## Given entries
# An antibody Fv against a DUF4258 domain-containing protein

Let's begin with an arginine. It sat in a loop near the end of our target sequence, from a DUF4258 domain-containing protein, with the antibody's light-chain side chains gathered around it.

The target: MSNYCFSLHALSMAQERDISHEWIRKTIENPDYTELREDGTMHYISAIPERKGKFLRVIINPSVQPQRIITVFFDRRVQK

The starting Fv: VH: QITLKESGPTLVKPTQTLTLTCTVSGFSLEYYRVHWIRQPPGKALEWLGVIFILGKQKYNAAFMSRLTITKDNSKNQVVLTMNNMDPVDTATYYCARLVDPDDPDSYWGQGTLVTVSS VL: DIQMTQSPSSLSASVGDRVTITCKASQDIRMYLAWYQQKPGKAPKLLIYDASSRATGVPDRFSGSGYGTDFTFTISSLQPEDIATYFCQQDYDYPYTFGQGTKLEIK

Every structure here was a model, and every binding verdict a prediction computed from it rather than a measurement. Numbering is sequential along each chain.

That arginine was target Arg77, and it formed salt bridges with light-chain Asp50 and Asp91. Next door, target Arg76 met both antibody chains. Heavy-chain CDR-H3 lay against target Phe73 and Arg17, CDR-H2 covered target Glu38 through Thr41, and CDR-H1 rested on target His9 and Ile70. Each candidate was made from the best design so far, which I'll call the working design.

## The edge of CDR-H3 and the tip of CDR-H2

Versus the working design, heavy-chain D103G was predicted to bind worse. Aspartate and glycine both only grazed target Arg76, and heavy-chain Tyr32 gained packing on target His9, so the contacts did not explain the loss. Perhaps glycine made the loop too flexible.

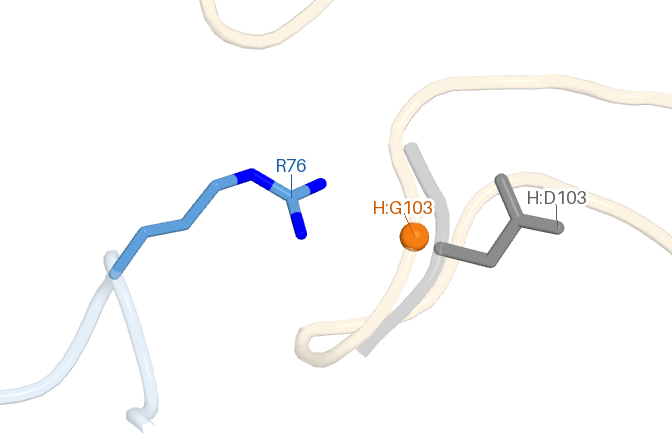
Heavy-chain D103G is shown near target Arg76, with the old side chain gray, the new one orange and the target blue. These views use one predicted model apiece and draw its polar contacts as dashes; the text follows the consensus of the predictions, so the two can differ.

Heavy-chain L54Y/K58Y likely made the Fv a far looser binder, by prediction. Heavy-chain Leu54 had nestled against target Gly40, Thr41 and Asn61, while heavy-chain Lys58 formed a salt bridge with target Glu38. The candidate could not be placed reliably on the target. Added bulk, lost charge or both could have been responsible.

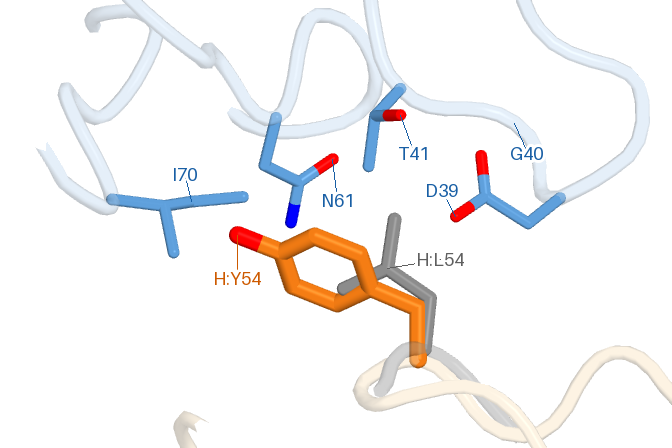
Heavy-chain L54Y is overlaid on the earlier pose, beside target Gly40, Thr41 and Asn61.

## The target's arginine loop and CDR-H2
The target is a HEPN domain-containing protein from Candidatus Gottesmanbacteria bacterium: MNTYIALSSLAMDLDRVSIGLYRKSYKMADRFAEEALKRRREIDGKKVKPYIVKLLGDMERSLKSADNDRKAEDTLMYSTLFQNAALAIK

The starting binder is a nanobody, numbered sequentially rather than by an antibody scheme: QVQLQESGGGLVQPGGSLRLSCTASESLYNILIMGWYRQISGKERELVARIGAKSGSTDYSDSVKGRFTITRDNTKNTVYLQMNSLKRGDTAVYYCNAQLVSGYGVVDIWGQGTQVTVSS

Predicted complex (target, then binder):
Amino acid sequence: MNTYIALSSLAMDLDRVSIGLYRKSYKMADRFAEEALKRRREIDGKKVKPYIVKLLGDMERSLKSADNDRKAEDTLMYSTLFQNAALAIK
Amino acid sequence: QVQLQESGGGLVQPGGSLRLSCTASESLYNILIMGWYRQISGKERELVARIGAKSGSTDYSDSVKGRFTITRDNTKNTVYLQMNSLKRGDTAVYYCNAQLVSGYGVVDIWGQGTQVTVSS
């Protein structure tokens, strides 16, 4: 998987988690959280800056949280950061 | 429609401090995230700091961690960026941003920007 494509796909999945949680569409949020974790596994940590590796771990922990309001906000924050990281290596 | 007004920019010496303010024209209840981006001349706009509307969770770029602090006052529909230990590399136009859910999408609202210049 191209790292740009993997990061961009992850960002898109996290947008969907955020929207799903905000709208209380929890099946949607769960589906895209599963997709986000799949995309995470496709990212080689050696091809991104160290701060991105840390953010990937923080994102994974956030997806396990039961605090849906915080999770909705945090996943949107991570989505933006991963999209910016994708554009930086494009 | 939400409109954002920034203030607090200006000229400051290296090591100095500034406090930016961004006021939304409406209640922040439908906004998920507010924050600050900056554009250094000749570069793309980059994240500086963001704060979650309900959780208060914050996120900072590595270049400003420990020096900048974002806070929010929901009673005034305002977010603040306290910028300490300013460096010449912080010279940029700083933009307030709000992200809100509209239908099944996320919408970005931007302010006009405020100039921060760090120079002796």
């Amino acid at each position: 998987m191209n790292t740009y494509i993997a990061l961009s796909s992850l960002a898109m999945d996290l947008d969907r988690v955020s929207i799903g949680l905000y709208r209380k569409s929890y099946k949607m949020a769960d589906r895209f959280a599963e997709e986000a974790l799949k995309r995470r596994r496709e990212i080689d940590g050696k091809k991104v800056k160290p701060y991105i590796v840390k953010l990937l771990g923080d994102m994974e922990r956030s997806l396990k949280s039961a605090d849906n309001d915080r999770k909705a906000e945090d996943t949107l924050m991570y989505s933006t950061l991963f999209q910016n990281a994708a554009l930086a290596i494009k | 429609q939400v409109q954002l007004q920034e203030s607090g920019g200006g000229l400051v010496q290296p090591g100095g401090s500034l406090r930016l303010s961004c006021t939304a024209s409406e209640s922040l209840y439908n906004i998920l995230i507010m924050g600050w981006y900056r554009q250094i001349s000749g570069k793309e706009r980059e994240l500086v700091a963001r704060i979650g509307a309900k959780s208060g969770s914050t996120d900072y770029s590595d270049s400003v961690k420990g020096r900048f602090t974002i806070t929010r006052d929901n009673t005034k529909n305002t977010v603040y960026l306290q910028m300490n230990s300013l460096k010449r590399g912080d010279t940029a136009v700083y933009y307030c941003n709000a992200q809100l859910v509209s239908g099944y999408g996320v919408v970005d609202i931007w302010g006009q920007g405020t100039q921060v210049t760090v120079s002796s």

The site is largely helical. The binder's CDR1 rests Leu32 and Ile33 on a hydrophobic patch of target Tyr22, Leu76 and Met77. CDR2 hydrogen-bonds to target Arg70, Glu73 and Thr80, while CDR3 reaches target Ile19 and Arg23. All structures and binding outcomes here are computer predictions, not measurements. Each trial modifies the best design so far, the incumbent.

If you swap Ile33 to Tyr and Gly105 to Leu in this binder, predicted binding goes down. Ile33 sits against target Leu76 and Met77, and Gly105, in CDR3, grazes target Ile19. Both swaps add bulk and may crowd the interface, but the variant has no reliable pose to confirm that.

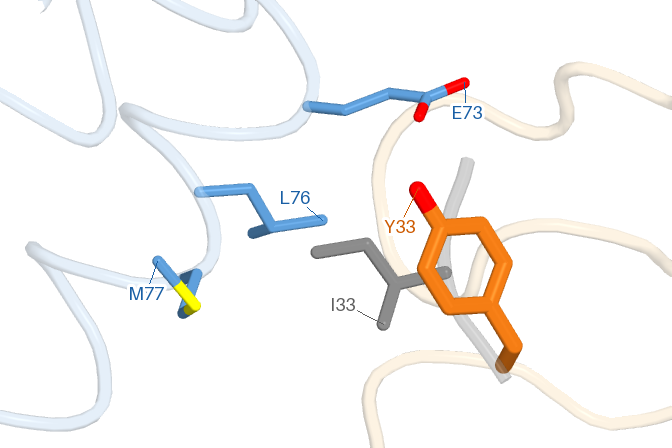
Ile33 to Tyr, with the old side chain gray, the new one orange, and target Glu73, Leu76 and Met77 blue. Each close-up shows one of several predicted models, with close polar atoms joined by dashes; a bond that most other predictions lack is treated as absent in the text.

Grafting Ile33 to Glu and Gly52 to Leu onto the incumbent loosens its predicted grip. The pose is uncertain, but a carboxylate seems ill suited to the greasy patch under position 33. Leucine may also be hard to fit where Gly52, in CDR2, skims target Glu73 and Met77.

## The problem
Could you output the listing word for word, omitting every picture?

## Solution
# An antibody Fv against a DUF4258 domain-containing protein

Let's begin with an arginine. It sat in a loop near the end of our target sequence, from a DUF4258 domain-containing protein, with the antibody's light-chain side chains gathered around it.

The target: MSNYCFSLHALSMAQERDISHEWIRKTIENPDYTELREDGTMHYISAIPERKGKFLRVIINPSVQPQRIITVFFDRRVQK

The starting Fv: VH: QITLKESGPTLVKPTQTLTLTCTVSGFSLEYYRVHWIRQPPGKALEWLGVIFILGKQKYNAAFMSRLTITKDNSKNQVVLTMNNMDPVDTATYYCARLVDPDDPDSYWGQGTLVTVSS VL: DIQMTQSPSSLSASVGDRVTITCKASQDIRMYLAWYQQKPGKAPKLLIYDASSRATGVPDRFSGSGYGTDFTFTISSLQPEDIATYFCQQDYDYPYTFGQGTKLEIK

Every structure here was a model, and every binding verdict a prediction computed from it rather than a measurement. Numbering is sequential along each chain.

That arginine was target Arg77, and it formed salt bridges with light-chain Asp50 and Asp91. Next door, target Arg76 met both antibody chains. Heavy-chain CDR-H3 lay against target Phe73 and Arg17, CDR-H2 covered target Glu38 through Thr41, and CDR-H1 rested on target His9 and Ile70. Each candidate was made from the best design so far, which I'll call the working design.

## The edge of CDR-H3 and the tip of CDR-H2

Versus the working design, heavy-chain D103G was predicted to bind worse. Aspartate and glycine both only grazed target Arg76, and heavy-chain Tyr32 gained packing on target His9, so the contacts did not explain the loss. Perhaps glycine made the loop too flexible.

Heavy-chain D103G is shown near target Arg76, with the old side chain gray, the new one orange and the target blue. These views use one predicted model apiece and draw its polar contacts as dashes; the text follows the consensus of the predictions, so the two can differ.

Heavy-chain L54Y/K58Y likely made the Fv a far looser binder, by prediction. Heavy-chain Leu54 had nestled against target Gly40, Thr41 and Asn61, while heavy-chain Lys58 formed a salt bridge with target Glu38. The candidate could not be placed reliably on the target. Added bulk, lost charge or both could have been responsible.

Heavy-chain L54Y is overlaid on the earlier pose, beside target Gly40, Thr41 and Asn61.

## The target's arginine loop and CDR-H2
The target is a HEPN domain-containing protein from Candidatus Gottesmanbacteria bacterium: MNTYIALSSLAMDLDRVSIGLYRKSYKMADRFAEEALKRRREIDGKKVKPYIVKLLGDMERSLKSADNDRKAEDTLMYSTLFQNAALAIK

The starting binder is a nanobody, numbered sequentially rather than by an antibody scheme: QVQLQESGGGLVQPGGSLRLSCTASESLYNILIMGWYRQISGKERELVARIGAKSGSTDYSDSVKGRFTITRDNTKNTVYLQMNSLKRGDTAVYYCNAQLVSGYGVVDIWGQGTQVTVSS

Predicted complex (target, then binder):
Amino acid sequence: MNTYIALSSLAMDLDRVSIGLYRKSYKMADRFAEEALKRRREIDGKKVKPYIVKLLGDMERSLKSADNDRKAEDTLMYSTLFQNAALAIK
Amino acid sequence: QVQLQESGGGLVQPGGSLRLSCTASESLYNILIMGWYRQISGKERELVARIGAKSGSTDYSDSVKGRFTITRDNTKNTVYLQMNSLKRGDTAVYYCNAQLVSGYGVVDIWGQGTQVTVSS
């Protein structure tokens, strides 16, 4: 998987988690959280800056949280950061 | 429609401090995230700091961690960026941003920007 494509796909999945949680569409949020974790596994940590590796771990922990309001906000924050990281290596 | 007004920019010496303010024209209840981006001349706009509307969770770029602090006052529909230990590399136009859910999408609202210049 191209790292740009993997990061961009992850960002898109996290947008969907955020929207799903905000709208209380929890099946949607769960589906895209599963997709986000799949995309995470496709990212080689050696091809991104160290701060991105840390953010990937923080994102994974956030997806396990039961605090849906915080999770909705945090996943949107991570989505933006991963999209910016994708554009930086494009 | 939400409109954002920034203030607090200006000229400051290296090591100095500034406090930016961004006021939304409406209640922040439908906004998920507010924050600050900056554009250094000749570069793309980059994240500086963001704060979650309900959780208060914050996120900072590595270049400003420990020096900048974002806070929010929901009673005034305002977010603040306290910028300490300013460096010449912080010279940029700083933009307030709000992200809100509209239908099944996320919408970005931007302010006009405020100039921060760090120079002796």
């Amino acid at each position: 998987m191209n790292t740009y494509i993997a990061l961009s796909s992850l960002a898109m999945d996290l947008d969907r988690v955020s929207i799903g949680l905000y709208r209380k569409s929890y099946k949607m949020a769960d589906r895209f959280a599963e997709e986000a974790l799949k995309r995470r596994r496709e990212i080689d940590g050696k091809k991104v800056k160290p701060y991105i590796v840390k953010l990937l771990g923080d994102m994974e922990r956030s997806l396990k949280s039961a605090d849906n309001d915080r999770k909705a906000e945090d996943t949107l924050m991570y989505s933006t950061l991963f999209q910016n990281a994708a554009l930086a290596i494009k | 429609q939400v409109q954002l007004q920034e203030s607090g920019g200006g000229l400051v010496q290296p090591g100095g401090s500034l406090r930016l303010s961004c006021t939304a024209s409406e209640s922040l209840y439908n906004i998920l995230i507010m924050g600050w981006y900056r554009q250094i001349s000749g570069k793309e706009r980059e994240l500086v700091a963001r704060i979650g509307a309900k959780s208060g969770s914050t996120d900072y770029s590595d270049s400003v961690k420990g020096r900048f602090t974002i806070t929010r006052d929901n009673t005034k529909n305002t977010v603040y960026l306290q910028m300490n230990s300013l460096k010449r590399g912080d010279t940029a136009v700083y933009y307030c941003n709000a992200q809100l859910v509209s239908g099944y999408g996320v919408v970005d609202i931007w302010g006009q920007g405020t100039q921060v210049t760090v120079s002796s």

The site is largely helical. The binder's CDR1 rests Leu32 and Ile33 on a hydrophobic patch of target Tyr22, Leu76 and Met77. CDR2 hydrogen-bonds to target Arg70, Glu73 and Thr80, while CDR3 reaches target Ile19 and Arg23. All structures and binding outcomes here are computer predictions, not measurements. Each trial modifies the best design so far, the incumbent.

If you swap Ile33 to Tyr and Gly105 to Leu in this binder, predicted binding goes down. Ile33 sits against target Leu76 and Met77, and Gly105, in CDR3, grazes target Ile19. Both swaps add bulk and may crowd the interface, but the variant has no reliable pose to confirm that.

Ile33 to Tyr, with the old side chain gray, the new one orange, and target Glu73, Leu76 and Met77 blue. Each close-up shows one of several predicted models, with close polar atoms joined by dashes; a bond that most other predictions lack is treated as absent in the text.

Grafting Ile33 to Glu and Gly52 to Leu onto the incumbent loosens its predicted grip. The pose is uncertain, but a carboxylate seems ill suited to the greasy patch under position 33. Leucine may also be hard to fit where Gly52, in CDR2, skims target Glu73 and Met77.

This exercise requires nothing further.